On February 2, Merck (MRK) reported fourth-quarter results that met analyst forecasts on earnings, but missed on revenue. However, the miss was only by a slight amount.

All things considered, the company performed well. Over the past year, Merck has dealt with the strong U.S. dollar, a number of difficult patent expirations, and regulatory scrutiny over drug pricing.

The health care sector is filled with strong dividend stocks. Many of Merck’s peers, including Johnson & Johnson (JNJ) and Abbott Laboratories (ABT), are Dividend Achievers, a group of companies with 10+ consecutive years of dividend increases.

Merck is not yet a Dividend Achiever, as it held its dividend steady from 2004-2011. But the good news is, the company resumed dividend growth in 2011.

It increased its dividend again in 2016, and with a few more years of dividend increases, Merck will join the Dividend Achievers list.

This article will discuss Merck’s fourth-quarter and 2016 performance, as well as its outlook for 2017.
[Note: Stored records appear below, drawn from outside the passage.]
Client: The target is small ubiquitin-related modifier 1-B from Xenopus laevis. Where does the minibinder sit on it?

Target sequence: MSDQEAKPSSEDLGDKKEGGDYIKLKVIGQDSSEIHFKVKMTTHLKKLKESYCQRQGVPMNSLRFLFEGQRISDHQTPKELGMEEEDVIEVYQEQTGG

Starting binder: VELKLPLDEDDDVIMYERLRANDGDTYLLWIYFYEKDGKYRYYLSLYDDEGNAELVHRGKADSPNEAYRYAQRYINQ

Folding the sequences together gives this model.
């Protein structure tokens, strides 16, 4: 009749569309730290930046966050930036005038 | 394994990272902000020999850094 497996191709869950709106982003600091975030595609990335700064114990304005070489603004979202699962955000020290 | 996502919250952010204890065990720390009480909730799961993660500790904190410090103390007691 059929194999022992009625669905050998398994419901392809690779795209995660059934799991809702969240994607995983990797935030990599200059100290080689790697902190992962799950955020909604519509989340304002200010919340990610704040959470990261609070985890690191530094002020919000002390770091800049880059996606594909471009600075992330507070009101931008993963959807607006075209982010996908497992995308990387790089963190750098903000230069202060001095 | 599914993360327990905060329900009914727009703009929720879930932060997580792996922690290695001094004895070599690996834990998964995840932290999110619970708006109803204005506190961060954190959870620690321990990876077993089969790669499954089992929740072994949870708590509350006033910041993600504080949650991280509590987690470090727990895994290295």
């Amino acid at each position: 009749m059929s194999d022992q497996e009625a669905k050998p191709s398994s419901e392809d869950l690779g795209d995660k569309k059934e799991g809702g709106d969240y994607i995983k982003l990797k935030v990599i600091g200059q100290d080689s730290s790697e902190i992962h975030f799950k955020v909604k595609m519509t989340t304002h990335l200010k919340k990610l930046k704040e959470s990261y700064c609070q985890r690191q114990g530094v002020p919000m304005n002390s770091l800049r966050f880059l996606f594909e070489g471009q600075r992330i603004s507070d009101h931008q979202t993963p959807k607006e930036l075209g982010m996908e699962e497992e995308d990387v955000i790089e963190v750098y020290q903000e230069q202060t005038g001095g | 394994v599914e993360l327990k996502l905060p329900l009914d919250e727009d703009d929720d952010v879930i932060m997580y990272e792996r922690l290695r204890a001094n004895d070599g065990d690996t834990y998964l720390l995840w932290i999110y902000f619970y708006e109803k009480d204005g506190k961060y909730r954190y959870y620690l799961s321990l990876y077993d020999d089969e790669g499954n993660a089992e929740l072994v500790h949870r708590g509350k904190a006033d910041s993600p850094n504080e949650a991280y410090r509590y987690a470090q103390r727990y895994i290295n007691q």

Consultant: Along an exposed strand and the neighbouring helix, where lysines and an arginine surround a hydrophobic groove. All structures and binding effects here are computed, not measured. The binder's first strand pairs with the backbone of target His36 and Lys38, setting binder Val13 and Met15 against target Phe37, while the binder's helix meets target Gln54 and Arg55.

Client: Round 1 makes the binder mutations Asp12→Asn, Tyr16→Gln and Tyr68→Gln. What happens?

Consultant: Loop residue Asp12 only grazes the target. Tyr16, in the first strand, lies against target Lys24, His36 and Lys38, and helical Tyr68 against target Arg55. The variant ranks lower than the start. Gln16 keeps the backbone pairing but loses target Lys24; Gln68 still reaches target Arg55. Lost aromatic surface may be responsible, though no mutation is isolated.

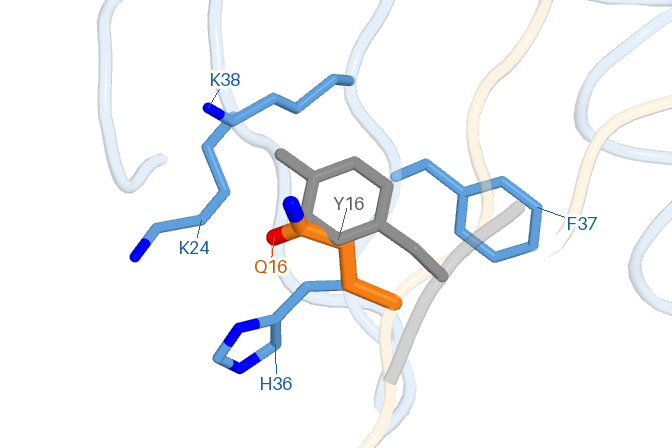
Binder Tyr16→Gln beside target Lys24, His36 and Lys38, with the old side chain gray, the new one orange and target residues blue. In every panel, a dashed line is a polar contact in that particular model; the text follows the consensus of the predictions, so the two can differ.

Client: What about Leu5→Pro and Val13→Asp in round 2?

Financial Results Overview

Merck is a global pharmaceutical company. It operates in the following segments:

  • Pharmaceuticals (88% of sales)
  • Animal Health (9% of sales)
  • Other Revenue (3% of sales)
  • The pharmaceutical business is by far Merck’s most important segment. Within pharmaceuticals, the company’s products treat a number of therapeutic areas, including cardiovascular, diabetes, women’s health, oncology, vaccines and more.

    The pharmaceutical business generated 1% revenue growth in 2016, led by oncology drug Keytruda. Revenue from Keytruda soared 148% in 2016.

    Revenue from the drug soared last year, and Keytruda is now a $1.4 billion drug by annual revenue.

    Keytruda is the foundation of Merck’s oncology strategy.

    MRK Oncology

    Source: Investor Update Presentation, page 4

    Overall, fourth-quarter revenue declined 0.9% to $10.12 billion. This slightly missed analyst expectations, but only by about $100 million.